Péter Magyar tra i cronisti (Foto Ansa)
Ha vinto promettendo di “ricostruire” l’Ungheria “mattone dopo mattone”. Con il successo alle elezioni parlamentari del 12 aprile 2026, Péter Magyar ha interrotto i sedici anni di potere di Viktor Orbán, portando il suo partito Tisza a una maggioranza ampia e proiettandosi verso la guida del governo. È il punto di arrivo di un’ascesa fulminea: in meno di due anni, da insider del sistema a volto della sua sfida più credibile, capace di intercettare un diffuso malcontento per corruzione, stagnazione economica e isolamento europeo.
Chi è Péter Magyar
Nato a Budapest il 16 marzo 1981, cresciuto in una famiglia dell’élite giuridica — madre giudice, parenti nelle istituzioni, tra cui l’ex presidente Ferenc Mádl — Magyar si forma all’Università cattolica Pázmány Péter e perfeziona gli studi anche a Berlino. Avvocato specializzato in diritto societario e commerciale, entra presto nell’orbita di Fidesz, il partito di Orbán, allora ancora all’opposizione. Dopo la vittoria del 2010, lavora nel ministero degli Esteri, nella rappresentanza ungherese presso l’Unione europea e poi in incarichi pubblici e para-statali, acquisendo familiarità con i meccanismi del potere.

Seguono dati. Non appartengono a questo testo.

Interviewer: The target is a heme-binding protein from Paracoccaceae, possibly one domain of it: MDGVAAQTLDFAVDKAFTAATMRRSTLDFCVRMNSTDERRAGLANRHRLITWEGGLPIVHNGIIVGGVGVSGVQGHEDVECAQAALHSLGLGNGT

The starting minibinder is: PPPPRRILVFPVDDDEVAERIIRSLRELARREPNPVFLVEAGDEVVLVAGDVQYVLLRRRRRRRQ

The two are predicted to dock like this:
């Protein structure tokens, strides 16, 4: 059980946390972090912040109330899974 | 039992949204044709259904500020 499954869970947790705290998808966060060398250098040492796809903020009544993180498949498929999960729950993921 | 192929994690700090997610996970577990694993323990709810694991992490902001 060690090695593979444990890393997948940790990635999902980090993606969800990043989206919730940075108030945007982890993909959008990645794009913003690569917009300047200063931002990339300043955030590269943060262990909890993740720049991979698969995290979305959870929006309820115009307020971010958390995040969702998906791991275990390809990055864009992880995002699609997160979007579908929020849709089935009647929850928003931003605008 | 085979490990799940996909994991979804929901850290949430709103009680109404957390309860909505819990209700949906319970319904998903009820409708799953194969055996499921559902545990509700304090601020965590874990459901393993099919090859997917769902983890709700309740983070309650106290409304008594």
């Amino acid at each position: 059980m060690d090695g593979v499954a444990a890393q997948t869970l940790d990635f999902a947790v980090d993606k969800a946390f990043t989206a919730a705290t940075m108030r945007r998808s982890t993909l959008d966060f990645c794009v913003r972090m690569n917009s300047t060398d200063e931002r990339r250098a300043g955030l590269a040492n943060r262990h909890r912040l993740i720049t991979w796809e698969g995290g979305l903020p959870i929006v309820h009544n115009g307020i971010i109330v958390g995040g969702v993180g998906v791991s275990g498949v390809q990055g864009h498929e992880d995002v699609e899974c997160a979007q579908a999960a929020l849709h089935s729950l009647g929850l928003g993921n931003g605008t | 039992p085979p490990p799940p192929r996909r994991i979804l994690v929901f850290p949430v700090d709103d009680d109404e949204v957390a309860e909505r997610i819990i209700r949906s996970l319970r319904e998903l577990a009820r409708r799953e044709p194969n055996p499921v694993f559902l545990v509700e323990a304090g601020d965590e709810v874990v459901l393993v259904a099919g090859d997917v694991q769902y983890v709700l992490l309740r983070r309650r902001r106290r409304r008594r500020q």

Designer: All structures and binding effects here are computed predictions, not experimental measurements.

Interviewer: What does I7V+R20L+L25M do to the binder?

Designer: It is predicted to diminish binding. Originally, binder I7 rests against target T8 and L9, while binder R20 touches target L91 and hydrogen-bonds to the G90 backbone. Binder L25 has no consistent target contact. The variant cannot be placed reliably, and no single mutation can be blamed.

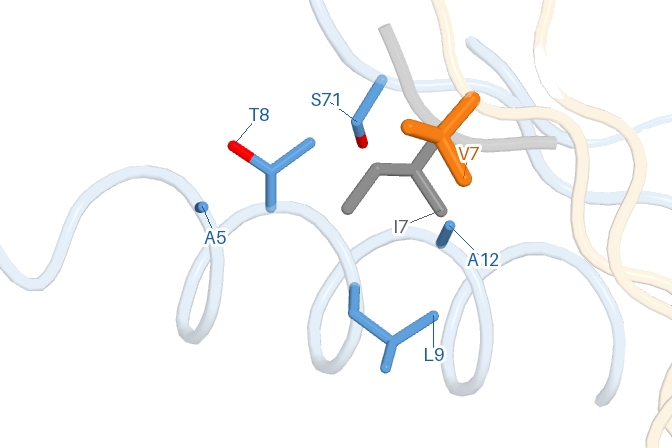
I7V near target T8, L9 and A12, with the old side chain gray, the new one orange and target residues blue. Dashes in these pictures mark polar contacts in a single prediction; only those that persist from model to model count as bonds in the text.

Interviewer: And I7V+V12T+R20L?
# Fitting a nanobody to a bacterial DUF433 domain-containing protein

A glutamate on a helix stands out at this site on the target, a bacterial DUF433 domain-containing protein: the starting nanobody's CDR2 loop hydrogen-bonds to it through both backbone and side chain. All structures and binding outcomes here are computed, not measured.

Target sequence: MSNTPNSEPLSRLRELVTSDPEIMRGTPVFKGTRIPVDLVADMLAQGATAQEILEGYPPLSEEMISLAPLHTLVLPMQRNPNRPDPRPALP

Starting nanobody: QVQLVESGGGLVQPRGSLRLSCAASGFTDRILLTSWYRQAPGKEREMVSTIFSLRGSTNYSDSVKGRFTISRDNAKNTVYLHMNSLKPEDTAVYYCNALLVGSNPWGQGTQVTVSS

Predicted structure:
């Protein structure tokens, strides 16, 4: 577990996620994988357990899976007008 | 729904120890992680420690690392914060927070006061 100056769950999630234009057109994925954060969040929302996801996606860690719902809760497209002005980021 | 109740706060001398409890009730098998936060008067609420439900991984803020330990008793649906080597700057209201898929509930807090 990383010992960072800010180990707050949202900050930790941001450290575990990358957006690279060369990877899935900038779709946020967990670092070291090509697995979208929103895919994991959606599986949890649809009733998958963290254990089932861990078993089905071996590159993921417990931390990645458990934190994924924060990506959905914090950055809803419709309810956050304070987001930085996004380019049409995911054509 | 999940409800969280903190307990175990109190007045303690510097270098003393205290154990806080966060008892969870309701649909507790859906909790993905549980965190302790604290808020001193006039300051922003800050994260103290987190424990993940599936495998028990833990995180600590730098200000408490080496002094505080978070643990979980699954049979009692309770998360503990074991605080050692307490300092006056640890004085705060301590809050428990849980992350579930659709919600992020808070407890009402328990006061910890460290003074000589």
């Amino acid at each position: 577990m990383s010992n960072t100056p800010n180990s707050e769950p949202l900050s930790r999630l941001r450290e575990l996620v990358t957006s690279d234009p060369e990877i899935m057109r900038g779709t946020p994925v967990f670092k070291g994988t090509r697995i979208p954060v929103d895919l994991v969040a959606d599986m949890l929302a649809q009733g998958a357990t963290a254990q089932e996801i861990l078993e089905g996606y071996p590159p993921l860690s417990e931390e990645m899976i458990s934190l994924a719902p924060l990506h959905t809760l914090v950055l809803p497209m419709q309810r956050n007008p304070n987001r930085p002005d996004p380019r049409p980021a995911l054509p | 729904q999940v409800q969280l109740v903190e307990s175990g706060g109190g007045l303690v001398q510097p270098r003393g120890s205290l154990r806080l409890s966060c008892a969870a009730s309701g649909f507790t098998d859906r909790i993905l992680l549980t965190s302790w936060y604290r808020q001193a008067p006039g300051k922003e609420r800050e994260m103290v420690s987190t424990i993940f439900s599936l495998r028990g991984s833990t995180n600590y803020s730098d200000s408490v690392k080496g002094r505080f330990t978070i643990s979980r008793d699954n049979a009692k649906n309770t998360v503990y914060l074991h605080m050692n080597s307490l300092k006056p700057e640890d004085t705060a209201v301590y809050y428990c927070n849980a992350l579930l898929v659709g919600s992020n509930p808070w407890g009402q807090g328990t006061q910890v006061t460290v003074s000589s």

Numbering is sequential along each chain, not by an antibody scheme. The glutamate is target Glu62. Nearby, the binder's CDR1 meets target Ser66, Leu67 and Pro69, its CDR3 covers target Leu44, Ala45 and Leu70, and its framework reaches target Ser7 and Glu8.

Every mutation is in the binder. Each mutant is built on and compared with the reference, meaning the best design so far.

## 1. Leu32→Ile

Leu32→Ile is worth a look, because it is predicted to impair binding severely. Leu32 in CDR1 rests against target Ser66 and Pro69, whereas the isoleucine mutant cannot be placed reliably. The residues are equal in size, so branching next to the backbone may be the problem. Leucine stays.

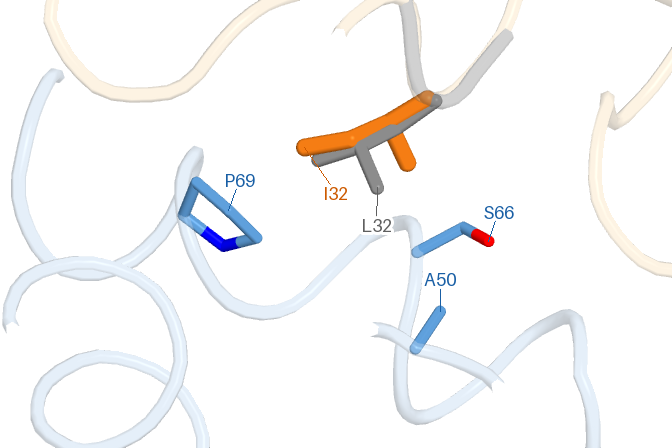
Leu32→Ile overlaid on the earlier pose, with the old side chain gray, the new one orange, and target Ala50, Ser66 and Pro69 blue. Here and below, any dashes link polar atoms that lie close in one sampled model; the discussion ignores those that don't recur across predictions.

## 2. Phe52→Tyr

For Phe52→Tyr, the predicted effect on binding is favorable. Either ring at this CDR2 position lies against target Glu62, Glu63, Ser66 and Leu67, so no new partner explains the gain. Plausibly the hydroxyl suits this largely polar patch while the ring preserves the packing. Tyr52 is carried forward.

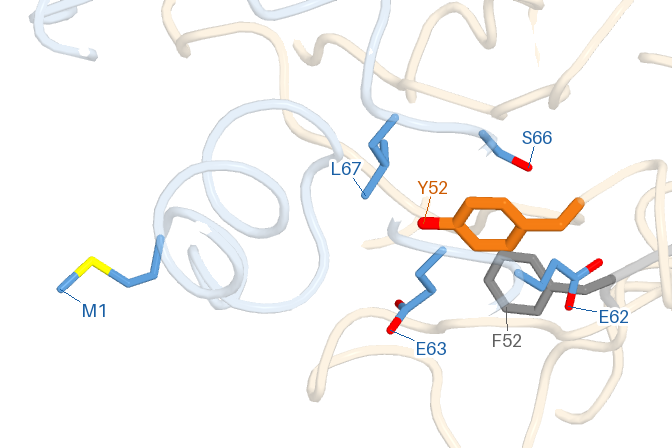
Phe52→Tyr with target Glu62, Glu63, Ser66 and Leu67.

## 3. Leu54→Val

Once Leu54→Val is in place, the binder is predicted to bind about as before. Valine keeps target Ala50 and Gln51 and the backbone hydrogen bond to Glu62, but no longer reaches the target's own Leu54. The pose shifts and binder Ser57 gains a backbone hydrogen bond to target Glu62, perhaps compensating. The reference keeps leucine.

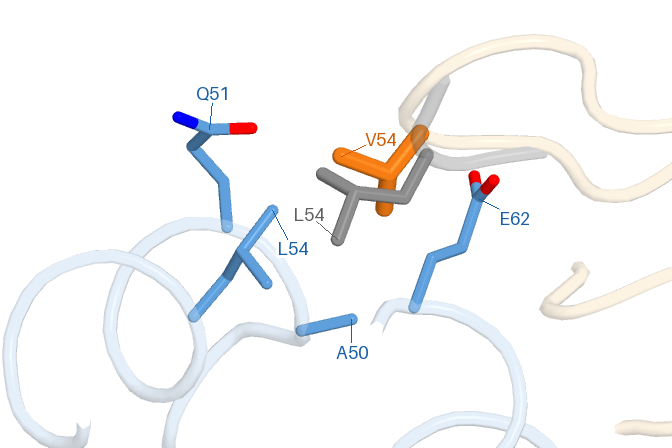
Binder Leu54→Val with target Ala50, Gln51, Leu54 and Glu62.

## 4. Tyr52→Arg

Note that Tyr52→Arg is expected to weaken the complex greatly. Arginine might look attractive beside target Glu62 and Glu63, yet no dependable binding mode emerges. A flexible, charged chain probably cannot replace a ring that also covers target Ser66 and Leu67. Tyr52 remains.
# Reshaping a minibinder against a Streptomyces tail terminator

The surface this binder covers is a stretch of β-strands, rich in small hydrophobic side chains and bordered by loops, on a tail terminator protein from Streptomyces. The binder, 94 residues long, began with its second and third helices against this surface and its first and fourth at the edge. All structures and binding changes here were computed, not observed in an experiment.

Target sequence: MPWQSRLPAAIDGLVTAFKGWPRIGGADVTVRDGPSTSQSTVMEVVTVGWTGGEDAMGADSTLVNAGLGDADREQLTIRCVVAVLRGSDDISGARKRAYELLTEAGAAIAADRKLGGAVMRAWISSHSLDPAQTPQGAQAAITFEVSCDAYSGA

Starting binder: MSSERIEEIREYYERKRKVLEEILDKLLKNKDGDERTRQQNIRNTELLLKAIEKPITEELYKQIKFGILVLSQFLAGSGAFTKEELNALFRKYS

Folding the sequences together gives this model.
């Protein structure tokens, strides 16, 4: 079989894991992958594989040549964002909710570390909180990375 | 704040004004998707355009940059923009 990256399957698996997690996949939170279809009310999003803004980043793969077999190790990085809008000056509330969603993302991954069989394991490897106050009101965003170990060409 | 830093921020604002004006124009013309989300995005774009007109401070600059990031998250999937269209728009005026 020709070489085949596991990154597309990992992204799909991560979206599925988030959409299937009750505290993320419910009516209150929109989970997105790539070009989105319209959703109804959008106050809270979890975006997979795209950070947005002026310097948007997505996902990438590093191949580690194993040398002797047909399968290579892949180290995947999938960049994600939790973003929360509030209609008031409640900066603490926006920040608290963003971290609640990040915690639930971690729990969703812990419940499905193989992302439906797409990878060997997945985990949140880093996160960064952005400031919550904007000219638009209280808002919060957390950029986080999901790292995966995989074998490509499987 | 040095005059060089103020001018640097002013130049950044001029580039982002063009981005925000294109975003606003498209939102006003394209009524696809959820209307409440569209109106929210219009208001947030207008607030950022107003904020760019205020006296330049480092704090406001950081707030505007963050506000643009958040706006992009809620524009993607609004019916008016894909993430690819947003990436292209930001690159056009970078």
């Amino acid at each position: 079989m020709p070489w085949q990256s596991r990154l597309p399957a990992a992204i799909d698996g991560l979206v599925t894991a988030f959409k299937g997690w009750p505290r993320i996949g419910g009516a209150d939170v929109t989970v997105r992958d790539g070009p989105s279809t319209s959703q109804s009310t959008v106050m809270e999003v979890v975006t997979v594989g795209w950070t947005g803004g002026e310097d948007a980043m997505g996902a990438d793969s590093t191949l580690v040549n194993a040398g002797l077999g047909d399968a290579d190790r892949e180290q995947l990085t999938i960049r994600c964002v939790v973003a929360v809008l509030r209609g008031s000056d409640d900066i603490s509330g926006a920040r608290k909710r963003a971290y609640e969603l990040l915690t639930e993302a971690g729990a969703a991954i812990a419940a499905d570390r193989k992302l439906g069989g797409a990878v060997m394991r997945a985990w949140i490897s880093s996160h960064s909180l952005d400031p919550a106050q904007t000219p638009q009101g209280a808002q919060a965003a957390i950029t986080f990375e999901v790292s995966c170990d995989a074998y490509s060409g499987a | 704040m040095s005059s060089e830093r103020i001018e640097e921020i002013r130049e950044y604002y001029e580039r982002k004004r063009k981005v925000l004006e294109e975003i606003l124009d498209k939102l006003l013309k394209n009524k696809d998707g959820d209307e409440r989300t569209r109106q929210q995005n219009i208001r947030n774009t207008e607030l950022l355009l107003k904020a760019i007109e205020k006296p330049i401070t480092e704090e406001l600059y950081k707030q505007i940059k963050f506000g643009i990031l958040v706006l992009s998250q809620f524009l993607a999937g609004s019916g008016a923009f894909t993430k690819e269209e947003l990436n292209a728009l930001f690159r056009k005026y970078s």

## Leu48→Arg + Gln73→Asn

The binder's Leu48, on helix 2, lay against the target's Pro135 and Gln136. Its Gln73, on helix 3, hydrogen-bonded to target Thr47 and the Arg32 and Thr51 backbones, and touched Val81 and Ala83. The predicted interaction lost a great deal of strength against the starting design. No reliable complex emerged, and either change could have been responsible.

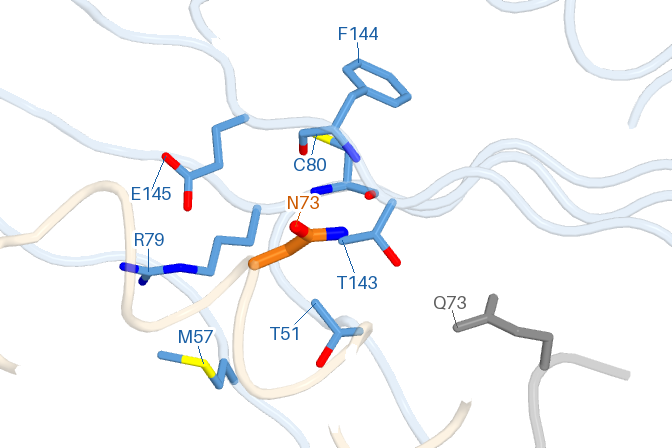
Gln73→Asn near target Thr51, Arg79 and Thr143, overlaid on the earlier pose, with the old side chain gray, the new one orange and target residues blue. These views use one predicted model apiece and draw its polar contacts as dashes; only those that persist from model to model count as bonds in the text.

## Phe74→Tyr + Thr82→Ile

La sua parabola politica si intreccia con quella dell’ex moglie Judit Varga, ministra della Giustizia e figura di punta di Fidesz. Il matrimonio, iniziato nel 2006, finisce nel 2023, anticipando la rottura politica. Per anni Magyar resta una figura defilata, considerata troppo autonoma dai vertici del partito. Ma nel 2024 tutto cambia: lo scandalo della grazia concessa a un funzionario coinvolto in abusi su minori travolge il sistema, costringendo alle dimissioni la presidente Katalin Novák e la stessa Varga. Magyar rompe pubblicamente con il governo, denunciando un sistema in cui “poche famiglie possiedono metà del Paese”.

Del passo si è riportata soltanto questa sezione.